Senator Diane Feinstein Wants to know about the Benefits of P2P

Bora Akyol bora at cisco.com
Mon Aug 30 22:33:14 UTC 2004


Traffic patterns is one thing for sure.
P2P should be lopsided the other way around. More outbound,
than inbound. or at best symetric.
Regular browsing is asymmetric with more inbound 
than outbound.

Have people been tracking changes in the traffic patterns
since the advent of P2P.

Bora


> -----Original Message-----
> From: owner-nanog at merit.edu [mailto:owner-nanog at merit.edu] On 
> Behalf Of Sean Donelan
> Sent: Monday, August 30, 2004 2:04 PM
> To: Fred Baker
> Cc: Henry Linneweh; nanog at merit.edu
> Subject: Re: Senator Diane Feinstein Wants to know about the 
> Benefits of P2P 
> 
> 
> 
> On Mon, 30 Aug 2004, Fred Baker wrote:
> > This kind of a "you're different and therefore wrong" 
> mismatch has made
> > complete hash out of quite a variety of discussions concerning user
> > experience and user requirements on the Internet. Please 
> listen carefully
> > when someone talks about having limited rate access.

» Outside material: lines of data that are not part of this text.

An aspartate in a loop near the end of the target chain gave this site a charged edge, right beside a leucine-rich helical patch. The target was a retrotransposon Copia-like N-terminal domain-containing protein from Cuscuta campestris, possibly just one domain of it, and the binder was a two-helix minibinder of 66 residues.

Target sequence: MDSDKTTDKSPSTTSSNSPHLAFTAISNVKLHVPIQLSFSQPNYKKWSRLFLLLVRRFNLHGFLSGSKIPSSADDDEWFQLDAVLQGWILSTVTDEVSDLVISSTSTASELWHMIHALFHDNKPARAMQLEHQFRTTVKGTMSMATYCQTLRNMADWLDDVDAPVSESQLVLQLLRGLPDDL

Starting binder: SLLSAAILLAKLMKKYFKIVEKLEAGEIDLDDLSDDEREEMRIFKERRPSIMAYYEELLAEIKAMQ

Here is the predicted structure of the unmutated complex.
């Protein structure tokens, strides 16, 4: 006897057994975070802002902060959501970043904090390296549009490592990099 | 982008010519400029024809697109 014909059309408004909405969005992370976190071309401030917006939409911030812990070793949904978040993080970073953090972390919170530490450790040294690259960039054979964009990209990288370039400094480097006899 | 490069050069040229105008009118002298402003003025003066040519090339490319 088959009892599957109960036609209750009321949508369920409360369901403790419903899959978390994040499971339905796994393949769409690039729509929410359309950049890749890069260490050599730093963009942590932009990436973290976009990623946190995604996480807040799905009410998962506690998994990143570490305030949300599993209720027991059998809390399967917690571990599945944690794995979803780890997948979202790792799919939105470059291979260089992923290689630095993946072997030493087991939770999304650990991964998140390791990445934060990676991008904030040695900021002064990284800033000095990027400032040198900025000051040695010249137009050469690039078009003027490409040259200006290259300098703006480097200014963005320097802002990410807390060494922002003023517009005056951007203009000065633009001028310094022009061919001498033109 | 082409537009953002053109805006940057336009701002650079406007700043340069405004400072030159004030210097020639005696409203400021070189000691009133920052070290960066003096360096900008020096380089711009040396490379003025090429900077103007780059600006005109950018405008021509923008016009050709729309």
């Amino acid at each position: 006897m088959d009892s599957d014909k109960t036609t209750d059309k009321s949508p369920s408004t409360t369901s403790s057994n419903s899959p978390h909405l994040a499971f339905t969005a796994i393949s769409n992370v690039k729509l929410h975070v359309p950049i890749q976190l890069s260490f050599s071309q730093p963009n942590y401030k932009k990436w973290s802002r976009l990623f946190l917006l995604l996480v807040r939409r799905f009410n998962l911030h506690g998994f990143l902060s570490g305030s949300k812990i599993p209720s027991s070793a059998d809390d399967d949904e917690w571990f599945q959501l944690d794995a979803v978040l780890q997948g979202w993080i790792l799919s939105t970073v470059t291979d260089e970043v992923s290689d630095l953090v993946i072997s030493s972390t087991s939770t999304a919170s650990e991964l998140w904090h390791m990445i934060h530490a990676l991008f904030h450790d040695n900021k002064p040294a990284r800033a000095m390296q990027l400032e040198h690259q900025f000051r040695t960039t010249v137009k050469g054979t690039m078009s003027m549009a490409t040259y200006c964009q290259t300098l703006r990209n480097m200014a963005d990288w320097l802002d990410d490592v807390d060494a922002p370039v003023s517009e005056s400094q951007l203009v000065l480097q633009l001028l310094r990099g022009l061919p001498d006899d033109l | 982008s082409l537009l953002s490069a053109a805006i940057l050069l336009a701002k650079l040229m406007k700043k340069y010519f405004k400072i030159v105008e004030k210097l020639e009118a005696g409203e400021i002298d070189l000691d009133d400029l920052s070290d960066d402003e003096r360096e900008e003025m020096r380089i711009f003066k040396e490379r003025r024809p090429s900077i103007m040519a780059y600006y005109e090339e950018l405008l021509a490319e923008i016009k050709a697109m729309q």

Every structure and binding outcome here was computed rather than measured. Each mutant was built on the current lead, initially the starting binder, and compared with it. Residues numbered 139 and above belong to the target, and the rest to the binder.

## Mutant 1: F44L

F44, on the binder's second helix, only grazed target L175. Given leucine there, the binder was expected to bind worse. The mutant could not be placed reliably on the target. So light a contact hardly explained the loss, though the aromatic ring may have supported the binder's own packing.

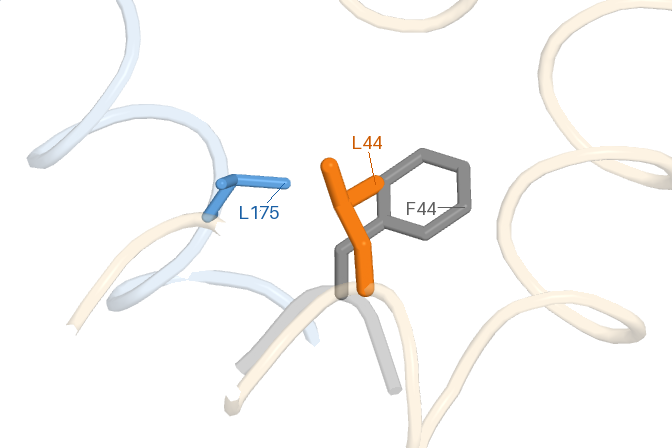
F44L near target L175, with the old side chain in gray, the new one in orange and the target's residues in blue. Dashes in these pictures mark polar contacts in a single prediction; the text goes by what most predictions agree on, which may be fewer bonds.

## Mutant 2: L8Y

The 
> assumptions that
> > are obviously true in your (SP) world are completely 
> irrelevant in theirs.
> > If you want their opinions - and this opinion was 
> explicitly requested -
> > you have to respect them when they are offered, not just 
> bash them as
> > different from your experience.
> 
> I've always wondered what really makes P2P different from 
> anything else on
> the Internet?  From the service provider's point of view, 
> users accessing
> CNN.COM is a peer-to-peer activity between the user and CNN.  From the
> service provider's point of view, Microsoft and Akamai are 
> peer-to-peer
> activities.
> 
> Freedom of the press belongs to those that can afford to buy a press.